Background

Note

A deep understanding of the mathematics of Dubins’ curves isn’t necessary for making use of this module, but it may help if any changes are required to the module.

The motion of the Dubins’ car can be described in terms of the differential equations.

\[\begin{split}\dot{x} &=& v \cos( \theta ) \\ \dot{y} &=& v \sin( \theta ) \\ \dot{\theta} &=& \omega\end{split}\]

Where \(x\) and \(y\) are the position of the vehicle, \(\theta\) is the angular heading of the vehicle, \(v\) is a velocity command input, and \(\omega\) is the rotational rate input.

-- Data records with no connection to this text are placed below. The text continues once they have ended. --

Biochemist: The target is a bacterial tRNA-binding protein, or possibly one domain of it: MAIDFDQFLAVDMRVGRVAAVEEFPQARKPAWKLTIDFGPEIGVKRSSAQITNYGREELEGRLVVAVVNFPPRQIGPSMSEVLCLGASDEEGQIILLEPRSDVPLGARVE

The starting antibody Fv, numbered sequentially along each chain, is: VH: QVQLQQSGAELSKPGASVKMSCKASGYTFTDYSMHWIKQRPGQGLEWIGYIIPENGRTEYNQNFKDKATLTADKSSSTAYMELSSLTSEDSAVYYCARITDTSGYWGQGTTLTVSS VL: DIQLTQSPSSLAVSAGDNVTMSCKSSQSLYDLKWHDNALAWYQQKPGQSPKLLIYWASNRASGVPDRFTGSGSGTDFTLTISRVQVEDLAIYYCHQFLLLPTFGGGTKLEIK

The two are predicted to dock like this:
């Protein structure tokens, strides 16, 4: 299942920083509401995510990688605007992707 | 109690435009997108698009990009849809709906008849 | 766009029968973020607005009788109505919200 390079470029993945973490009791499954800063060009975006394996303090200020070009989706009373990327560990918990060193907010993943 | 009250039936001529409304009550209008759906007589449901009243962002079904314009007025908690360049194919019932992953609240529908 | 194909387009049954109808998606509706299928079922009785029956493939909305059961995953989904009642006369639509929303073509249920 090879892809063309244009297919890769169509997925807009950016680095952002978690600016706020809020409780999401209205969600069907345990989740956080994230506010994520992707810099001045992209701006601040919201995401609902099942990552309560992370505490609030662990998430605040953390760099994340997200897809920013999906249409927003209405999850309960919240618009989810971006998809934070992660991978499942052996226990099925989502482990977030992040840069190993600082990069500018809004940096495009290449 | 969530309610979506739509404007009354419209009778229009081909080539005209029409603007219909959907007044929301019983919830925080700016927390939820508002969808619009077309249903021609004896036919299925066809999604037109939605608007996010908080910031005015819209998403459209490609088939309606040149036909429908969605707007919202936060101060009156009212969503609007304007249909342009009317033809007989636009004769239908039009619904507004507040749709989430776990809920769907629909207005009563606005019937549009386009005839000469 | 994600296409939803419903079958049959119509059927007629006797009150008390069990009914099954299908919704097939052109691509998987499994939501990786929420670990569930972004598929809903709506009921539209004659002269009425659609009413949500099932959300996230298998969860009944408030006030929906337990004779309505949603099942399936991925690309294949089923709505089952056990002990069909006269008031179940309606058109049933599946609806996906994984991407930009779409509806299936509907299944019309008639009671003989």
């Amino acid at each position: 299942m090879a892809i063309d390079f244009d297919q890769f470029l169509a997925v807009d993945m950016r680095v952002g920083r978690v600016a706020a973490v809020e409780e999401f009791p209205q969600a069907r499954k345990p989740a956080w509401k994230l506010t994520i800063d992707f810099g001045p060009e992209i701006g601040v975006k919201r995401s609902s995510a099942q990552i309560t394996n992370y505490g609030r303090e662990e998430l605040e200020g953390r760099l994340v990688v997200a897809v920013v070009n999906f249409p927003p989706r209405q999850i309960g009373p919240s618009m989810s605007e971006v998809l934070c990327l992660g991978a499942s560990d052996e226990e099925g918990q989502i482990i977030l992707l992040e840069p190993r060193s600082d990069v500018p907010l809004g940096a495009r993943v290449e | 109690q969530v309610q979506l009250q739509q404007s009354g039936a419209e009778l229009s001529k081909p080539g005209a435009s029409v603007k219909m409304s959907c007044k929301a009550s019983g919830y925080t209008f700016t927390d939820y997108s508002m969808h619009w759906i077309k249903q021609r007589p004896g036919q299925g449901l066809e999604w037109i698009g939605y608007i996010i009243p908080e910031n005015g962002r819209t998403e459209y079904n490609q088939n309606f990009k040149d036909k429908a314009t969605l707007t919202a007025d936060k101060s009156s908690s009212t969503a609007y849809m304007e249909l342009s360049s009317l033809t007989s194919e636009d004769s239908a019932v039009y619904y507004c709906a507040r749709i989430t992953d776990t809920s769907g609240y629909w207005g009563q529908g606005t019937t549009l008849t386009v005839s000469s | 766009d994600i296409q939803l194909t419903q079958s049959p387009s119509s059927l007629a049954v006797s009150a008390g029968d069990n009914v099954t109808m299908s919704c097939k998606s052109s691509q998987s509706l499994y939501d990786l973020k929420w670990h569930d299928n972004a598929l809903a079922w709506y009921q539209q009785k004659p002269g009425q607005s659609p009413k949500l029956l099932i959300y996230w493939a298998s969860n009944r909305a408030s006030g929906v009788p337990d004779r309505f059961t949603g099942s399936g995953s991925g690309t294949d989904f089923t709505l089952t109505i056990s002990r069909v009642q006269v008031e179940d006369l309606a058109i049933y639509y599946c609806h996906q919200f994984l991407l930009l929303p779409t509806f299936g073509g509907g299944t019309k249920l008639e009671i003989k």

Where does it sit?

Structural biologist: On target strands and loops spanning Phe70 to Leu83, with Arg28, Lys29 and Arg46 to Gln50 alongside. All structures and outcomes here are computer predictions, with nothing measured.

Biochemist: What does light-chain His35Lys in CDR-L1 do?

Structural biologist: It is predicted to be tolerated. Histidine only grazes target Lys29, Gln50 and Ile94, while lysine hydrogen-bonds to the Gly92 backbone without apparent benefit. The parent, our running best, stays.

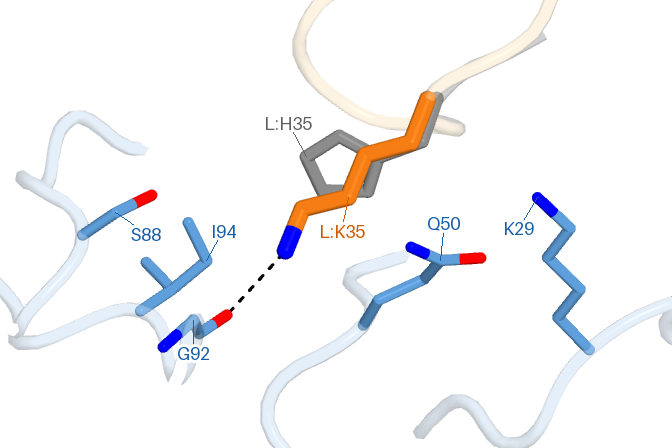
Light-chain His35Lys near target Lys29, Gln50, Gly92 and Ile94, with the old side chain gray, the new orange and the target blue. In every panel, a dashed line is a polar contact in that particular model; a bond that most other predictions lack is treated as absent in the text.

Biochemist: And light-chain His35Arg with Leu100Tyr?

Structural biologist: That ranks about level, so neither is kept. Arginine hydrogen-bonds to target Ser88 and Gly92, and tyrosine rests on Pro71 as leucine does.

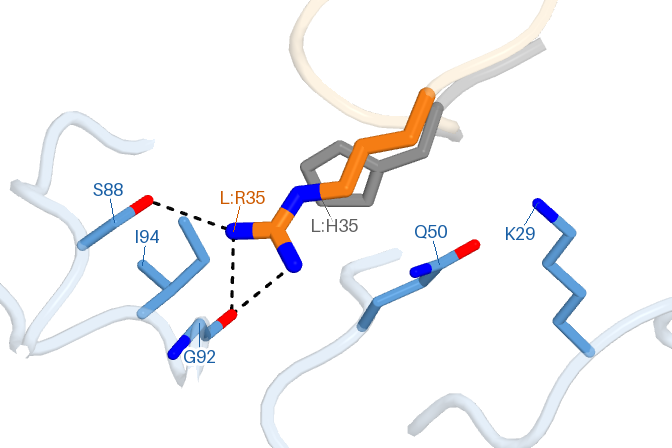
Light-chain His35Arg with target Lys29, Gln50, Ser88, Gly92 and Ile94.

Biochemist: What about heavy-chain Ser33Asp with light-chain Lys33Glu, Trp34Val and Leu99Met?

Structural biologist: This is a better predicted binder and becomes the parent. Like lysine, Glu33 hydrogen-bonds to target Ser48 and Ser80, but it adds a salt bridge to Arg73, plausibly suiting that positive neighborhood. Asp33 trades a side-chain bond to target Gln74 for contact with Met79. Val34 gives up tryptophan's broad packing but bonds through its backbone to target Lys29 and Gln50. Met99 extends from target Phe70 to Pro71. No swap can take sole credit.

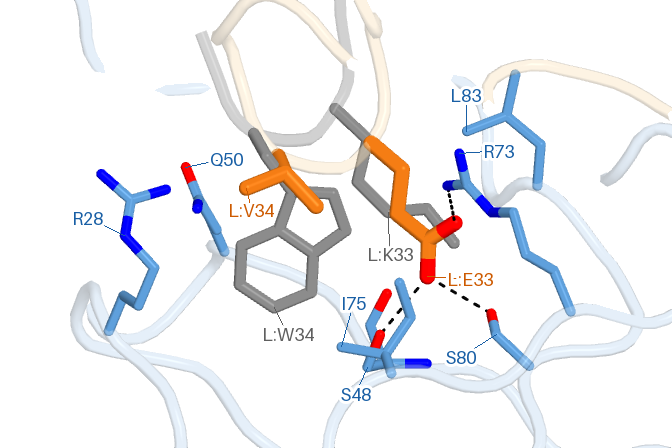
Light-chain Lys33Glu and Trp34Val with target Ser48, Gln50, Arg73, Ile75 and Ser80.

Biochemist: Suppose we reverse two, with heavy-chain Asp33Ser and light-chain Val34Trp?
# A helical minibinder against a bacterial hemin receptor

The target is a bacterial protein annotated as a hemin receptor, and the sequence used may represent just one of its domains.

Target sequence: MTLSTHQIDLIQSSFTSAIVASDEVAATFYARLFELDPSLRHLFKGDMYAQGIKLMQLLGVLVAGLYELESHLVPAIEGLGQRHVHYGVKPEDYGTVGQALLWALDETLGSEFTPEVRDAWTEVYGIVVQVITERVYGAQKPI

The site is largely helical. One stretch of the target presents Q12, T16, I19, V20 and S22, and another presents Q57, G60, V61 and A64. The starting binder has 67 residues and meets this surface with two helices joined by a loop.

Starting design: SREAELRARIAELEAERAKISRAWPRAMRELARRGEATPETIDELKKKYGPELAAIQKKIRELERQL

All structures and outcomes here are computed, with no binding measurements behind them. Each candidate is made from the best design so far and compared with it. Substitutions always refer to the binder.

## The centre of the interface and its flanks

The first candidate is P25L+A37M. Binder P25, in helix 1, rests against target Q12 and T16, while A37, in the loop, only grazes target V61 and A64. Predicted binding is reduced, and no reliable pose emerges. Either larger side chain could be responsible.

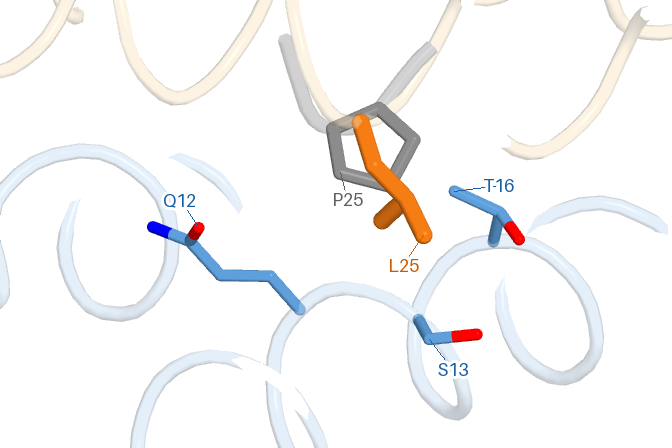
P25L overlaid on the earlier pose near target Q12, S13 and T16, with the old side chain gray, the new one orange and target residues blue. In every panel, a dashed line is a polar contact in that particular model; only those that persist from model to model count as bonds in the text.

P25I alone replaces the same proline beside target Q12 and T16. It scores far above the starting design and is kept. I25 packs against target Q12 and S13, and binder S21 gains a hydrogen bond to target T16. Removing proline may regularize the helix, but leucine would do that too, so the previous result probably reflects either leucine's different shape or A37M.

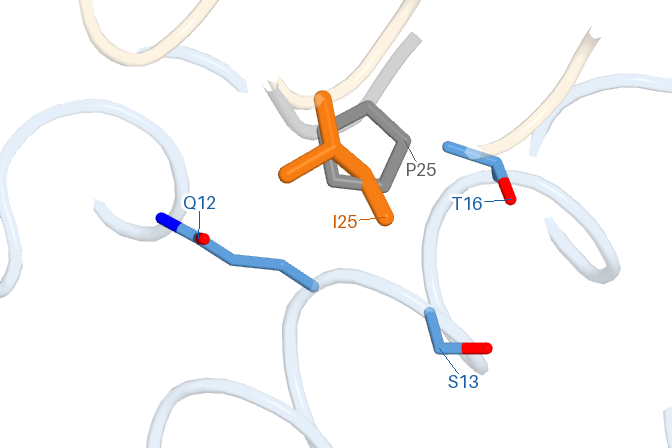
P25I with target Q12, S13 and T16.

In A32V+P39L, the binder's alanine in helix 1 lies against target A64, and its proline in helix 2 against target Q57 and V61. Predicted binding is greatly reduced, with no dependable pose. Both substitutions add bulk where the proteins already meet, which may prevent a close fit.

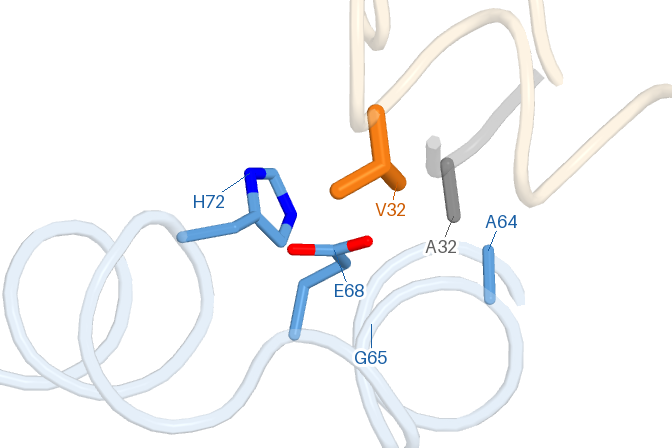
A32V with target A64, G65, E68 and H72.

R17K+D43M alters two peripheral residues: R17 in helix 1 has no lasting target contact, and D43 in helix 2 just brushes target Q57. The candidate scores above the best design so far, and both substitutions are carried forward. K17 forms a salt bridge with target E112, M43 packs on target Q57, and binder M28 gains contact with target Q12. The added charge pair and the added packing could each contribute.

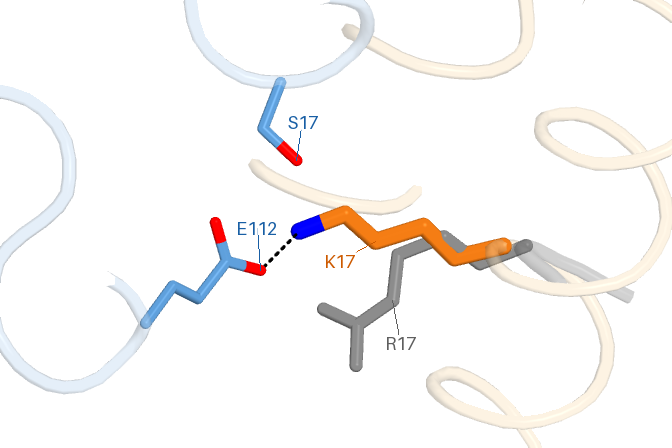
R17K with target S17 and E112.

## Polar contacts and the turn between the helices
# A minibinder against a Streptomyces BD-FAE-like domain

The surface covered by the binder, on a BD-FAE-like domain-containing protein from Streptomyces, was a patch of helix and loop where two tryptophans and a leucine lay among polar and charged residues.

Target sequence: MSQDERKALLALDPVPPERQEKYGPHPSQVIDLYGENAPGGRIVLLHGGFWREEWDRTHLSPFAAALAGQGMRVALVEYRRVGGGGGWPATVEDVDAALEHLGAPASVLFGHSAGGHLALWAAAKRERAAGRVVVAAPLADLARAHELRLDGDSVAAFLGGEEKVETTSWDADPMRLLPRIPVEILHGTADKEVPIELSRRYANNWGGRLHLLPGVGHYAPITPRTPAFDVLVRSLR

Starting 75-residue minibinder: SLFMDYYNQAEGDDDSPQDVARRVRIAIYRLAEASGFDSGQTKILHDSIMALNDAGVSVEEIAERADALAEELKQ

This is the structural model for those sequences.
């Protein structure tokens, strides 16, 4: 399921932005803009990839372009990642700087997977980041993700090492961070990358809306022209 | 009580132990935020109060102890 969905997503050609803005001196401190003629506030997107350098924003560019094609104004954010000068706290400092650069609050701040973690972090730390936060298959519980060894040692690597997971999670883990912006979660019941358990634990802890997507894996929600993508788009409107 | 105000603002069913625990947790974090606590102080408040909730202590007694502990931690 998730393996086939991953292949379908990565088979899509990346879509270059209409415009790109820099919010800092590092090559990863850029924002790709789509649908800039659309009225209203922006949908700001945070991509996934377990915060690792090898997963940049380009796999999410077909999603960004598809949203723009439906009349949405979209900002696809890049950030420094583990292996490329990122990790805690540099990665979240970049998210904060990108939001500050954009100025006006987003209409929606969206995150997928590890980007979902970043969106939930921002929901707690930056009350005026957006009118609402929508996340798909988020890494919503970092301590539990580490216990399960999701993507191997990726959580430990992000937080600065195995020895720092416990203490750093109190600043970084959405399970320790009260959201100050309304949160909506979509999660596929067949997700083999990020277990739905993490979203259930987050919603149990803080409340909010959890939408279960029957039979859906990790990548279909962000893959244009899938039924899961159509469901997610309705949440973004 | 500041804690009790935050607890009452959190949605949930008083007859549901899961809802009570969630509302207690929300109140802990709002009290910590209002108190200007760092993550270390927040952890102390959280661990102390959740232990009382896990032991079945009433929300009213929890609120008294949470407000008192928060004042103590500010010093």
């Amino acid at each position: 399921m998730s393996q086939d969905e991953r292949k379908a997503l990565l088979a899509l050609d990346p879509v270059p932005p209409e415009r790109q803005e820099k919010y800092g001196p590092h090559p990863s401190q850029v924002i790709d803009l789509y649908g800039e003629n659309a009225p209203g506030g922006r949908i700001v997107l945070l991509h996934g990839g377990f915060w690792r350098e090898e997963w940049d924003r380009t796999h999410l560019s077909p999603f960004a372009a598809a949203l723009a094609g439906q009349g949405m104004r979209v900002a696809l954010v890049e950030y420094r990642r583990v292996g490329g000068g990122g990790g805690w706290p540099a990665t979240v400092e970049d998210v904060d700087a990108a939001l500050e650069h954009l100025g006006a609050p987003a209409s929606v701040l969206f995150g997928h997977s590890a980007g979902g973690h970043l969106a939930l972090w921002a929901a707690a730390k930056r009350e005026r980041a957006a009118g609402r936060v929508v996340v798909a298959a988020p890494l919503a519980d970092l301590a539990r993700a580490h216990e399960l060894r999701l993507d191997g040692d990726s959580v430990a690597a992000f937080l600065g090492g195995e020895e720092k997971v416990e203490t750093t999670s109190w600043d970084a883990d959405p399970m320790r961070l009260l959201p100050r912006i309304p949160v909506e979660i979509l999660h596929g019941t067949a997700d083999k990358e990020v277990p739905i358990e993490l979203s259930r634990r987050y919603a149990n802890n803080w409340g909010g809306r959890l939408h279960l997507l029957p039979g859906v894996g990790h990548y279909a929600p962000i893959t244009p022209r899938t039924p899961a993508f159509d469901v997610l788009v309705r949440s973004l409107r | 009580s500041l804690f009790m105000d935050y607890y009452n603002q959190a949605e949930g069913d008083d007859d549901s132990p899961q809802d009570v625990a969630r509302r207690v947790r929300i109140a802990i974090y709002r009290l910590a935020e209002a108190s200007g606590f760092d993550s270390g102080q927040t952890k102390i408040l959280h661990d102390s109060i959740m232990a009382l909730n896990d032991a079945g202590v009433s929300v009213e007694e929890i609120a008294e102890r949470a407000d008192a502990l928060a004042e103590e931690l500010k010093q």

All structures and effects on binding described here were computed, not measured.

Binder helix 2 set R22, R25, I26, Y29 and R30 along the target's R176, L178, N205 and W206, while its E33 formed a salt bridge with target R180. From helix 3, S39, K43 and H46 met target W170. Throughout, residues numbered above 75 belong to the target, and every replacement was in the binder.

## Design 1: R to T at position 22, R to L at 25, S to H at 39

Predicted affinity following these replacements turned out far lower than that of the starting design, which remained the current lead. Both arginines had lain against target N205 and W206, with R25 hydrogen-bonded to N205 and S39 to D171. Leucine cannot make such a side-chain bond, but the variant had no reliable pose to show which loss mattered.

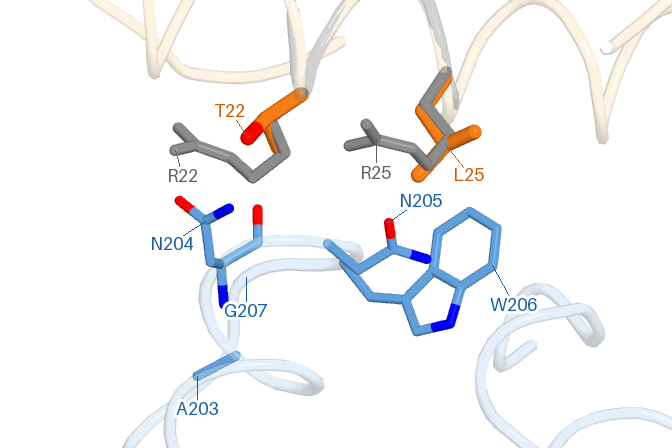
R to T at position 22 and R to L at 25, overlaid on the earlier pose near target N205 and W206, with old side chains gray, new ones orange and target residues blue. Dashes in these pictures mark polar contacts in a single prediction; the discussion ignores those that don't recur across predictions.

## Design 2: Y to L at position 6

Another way of saying this is that the Dubins’ car can be described by a configuration \(q = [x, y, \theta]^T\).

The forward only constraint on the vehicle is imposed by requiring \(0 < v \le v_{max}\) and the limited turning rate constraint by limiting \(|\omega| < \omega_{max}\).

A Dubins’ path describes the optimal (shortest path) that satisfies the constraints. These optimal paths can be shown to require \(v = v_{max}\) for the whole path and \(\omega\) is equal to \(\pm \omega_{max}\) or 0. Often, the constraints are rewritten (as the equivalent) \(v_{max} = 1\) and \(\frac{\omega_{max}}{v_{max}}\)